Records from a data source:
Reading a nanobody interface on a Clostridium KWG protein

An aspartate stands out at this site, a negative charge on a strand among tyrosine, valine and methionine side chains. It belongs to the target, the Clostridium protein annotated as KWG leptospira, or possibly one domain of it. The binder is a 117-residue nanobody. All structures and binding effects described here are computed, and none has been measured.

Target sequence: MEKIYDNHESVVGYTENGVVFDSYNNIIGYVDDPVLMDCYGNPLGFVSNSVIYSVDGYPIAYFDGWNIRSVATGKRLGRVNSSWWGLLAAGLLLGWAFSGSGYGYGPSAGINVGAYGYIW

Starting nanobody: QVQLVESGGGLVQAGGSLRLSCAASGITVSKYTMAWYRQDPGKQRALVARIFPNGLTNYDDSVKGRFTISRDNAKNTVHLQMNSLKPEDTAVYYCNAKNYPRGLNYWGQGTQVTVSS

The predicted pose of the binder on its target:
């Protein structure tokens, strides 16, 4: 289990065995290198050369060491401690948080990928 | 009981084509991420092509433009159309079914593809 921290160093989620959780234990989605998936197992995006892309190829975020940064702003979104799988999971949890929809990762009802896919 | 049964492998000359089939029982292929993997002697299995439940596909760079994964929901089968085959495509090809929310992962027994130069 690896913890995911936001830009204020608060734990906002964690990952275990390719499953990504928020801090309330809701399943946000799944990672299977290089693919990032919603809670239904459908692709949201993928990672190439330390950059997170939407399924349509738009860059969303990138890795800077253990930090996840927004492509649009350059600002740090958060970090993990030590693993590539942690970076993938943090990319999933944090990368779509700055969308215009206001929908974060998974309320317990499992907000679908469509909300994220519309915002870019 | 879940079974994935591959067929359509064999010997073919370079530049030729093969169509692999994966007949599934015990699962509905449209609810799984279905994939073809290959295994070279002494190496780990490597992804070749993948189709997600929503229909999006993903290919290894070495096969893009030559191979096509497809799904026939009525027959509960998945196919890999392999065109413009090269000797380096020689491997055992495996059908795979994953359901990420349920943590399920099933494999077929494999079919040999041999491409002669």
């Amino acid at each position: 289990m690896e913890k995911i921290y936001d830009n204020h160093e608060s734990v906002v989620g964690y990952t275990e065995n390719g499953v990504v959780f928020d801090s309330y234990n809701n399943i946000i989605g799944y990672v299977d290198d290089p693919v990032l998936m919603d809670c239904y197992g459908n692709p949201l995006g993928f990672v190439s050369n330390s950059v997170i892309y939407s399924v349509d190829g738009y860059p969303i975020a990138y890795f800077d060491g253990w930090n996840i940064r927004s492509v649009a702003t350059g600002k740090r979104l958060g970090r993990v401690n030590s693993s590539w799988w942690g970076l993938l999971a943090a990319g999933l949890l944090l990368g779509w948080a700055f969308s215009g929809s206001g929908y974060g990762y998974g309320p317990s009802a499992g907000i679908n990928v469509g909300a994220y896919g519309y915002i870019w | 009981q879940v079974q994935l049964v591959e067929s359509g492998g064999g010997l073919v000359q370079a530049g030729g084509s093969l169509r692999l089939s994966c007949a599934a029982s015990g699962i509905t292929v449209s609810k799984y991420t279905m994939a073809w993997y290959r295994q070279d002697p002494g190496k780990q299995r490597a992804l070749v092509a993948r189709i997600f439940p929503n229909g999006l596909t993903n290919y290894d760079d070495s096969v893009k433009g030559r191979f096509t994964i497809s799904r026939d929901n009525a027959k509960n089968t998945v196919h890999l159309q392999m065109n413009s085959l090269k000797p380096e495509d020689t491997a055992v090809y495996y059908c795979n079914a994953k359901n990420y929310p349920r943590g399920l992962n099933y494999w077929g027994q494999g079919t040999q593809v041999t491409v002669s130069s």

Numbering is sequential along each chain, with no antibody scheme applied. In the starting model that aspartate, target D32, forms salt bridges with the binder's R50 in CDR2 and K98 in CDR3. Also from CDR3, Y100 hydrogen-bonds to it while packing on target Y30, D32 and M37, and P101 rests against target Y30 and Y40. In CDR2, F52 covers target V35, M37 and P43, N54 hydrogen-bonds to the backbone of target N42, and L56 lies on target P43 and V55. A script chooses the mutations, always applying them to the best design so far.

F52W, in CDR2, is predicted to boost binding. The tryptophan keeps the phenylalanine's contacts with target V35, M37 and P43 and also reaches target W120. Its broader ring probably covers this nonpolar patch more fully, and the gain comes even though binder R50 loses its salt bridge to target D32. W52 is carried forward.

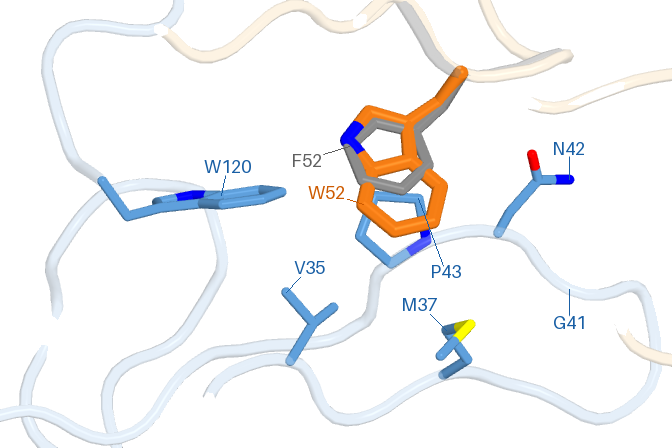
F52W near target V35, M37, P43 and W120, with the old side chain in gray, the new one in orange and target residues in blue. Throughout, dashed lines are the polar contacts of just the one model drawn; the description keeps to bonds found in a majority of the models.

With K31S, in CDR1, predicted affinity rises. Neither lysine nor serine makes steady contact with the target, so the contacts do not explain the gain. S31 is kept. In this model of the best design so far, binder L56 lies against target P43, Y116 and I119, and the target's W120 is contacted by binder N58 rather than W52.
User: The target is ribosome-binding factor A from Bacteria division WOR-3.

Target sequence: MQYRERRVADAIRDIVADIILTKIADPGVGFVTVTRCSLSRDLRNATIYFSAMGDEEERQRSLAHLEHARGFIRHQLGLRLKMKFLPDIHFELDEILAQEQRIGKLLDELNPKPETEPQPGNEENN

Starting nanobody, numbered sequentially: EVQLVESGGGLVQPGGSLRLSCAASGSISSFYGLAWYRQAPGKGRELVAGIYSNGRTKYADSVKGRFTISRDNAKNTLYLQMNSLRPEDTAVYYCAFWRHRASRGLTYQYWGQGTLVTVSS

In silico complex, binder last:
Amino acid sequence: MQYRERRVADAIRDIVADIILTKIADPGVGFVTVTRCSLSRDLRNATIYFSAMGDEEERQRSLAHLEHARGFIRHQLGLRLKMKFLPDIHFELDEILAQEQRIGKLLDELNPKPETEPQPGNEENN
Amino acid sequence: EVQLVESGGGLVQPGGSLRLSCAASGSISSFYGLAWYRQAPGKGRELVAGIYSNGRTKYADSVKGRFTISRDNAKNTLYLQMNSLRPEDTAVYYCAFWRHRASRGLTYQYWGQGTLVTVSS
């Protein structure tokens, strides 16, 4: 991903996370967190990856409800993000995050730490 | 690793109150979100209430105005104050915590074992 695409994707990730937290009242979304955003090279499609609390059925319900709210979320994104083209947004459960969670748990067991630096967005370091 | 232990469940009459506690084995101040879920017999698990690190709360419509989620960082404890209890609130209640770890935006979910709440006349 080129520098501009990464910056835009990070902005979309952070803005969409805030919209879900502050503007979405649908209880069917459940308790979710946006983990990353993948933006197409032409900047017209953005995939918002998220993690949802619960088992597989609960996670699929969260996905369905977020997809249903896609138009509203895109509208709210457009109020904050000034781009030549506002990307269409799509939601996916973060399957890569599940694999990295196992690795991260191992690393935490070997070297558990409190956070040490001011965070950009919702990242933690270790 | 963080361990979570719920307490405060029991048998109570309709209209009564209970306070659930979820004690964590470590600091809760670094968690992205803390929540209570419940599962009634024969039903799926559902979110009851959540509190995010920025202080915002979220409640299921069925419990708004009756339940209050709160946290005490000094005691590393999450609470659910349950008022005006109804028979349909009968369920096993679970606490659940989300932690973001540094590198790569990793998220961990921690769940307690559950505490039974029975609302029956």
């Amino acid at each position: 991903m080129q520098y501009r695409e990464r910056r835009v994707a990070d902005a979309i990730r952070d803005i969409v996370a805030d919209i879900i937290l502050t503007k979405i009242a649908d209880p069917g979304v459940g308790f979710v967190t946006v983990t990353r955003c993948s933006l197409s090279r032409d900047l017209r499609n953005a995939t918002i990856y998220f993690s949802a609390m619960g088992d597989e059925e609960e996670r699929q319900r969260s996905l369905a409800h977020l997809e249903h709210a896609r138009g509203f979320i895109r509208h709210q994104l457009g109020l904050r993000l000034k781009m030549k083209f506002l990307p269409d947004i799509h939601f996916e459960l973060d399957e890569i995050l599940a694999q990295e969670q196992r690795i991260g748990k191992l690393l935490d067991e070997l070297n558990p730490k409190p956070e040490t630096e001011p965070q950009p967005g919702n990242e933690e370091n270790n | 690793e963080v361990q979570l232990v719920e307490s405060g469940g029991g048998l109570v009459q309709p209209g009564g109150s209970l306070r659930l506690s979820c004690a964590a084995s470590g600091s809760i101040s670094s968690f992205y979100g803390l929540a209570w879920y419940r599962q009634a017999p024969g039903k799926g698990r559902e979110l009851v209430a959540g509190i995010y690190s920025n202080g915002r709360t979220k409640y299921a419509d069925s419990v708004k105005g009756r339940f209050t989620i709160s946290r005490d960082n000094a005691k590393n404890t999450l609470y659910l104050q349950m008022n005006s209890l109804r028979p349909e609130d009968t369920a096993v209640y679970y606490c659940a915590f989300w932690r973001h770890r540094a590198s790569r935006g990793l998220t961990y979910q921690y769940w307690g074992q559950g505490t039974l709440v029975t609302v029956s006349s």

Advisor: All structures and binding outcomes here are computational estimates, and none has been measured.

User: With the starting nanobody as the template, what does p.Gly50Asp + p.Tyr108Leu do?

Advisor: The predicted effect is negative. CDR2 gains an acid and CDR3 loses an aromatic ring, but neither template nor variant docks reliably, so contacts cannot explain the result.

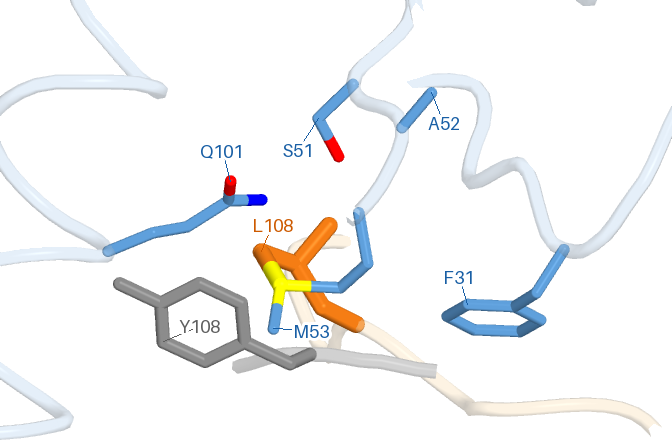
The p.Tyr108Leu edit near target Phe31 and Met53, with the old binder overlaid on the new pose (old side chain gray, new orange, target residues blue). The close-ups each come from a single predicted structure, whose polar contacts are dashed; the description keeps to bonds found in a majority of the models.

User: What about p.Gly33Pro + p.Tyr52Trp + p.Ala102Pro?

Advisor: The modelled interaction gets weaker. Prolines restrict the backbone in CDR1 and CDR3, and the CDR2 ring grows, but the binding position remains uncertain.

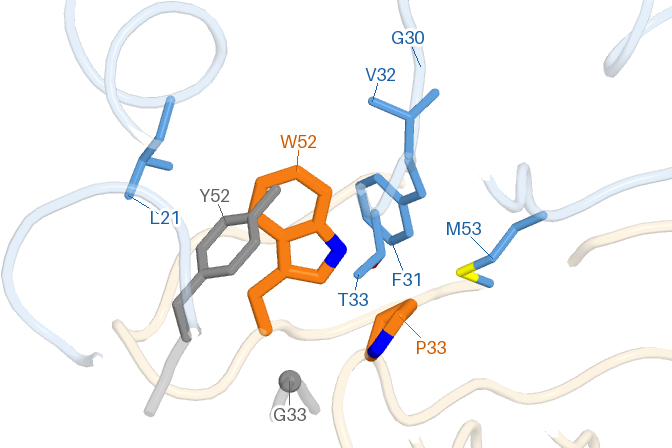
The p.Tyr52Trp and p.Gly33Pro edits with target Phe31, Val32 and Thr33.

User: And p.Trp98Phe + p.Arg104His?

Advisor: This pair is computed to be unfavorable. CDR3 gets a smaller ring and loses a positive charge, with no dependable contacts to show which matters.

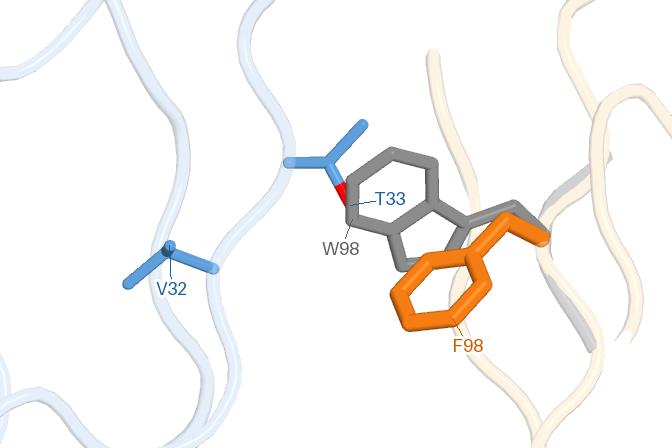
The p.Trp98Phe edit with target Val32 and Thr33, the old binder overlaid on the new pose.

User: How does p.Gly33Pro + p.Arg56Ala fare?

__EXERCISE INSTRUCTIONS__:
Please show each line in the records above that contains "salt".

__WRITTEN RESPONSE__:
Numbering is sequential along each chain, with no antibody scheme applied. In the starting model that aspartate, target D32, forms salt bridges with the binder's R50 in CDR2 and K98 in CDR3. Also from CDR3, Y100 hydrogen-bonds to it while packing on target Y30, D32 and M37, and P101 rests against target Y30 and Y40. In CDR2, F52 covers target V35, M37 and P43, N54 hydrogen-bonds to the backbone of target N42, and L56 lies on target P43 and V55. A script chooses the mutations, always applying them to the best design so far.
F52W, in CDR2, is predicted to boost binding. The tryptophan keeps the phenylalanine's contacts with target V35, M37 and P43 and also reaches target W120. Its broader ring probably covers this nonpolar patch more fully, and the gain comes even though binder R50 loses its salt bridge to target D32. W52 is carried forward.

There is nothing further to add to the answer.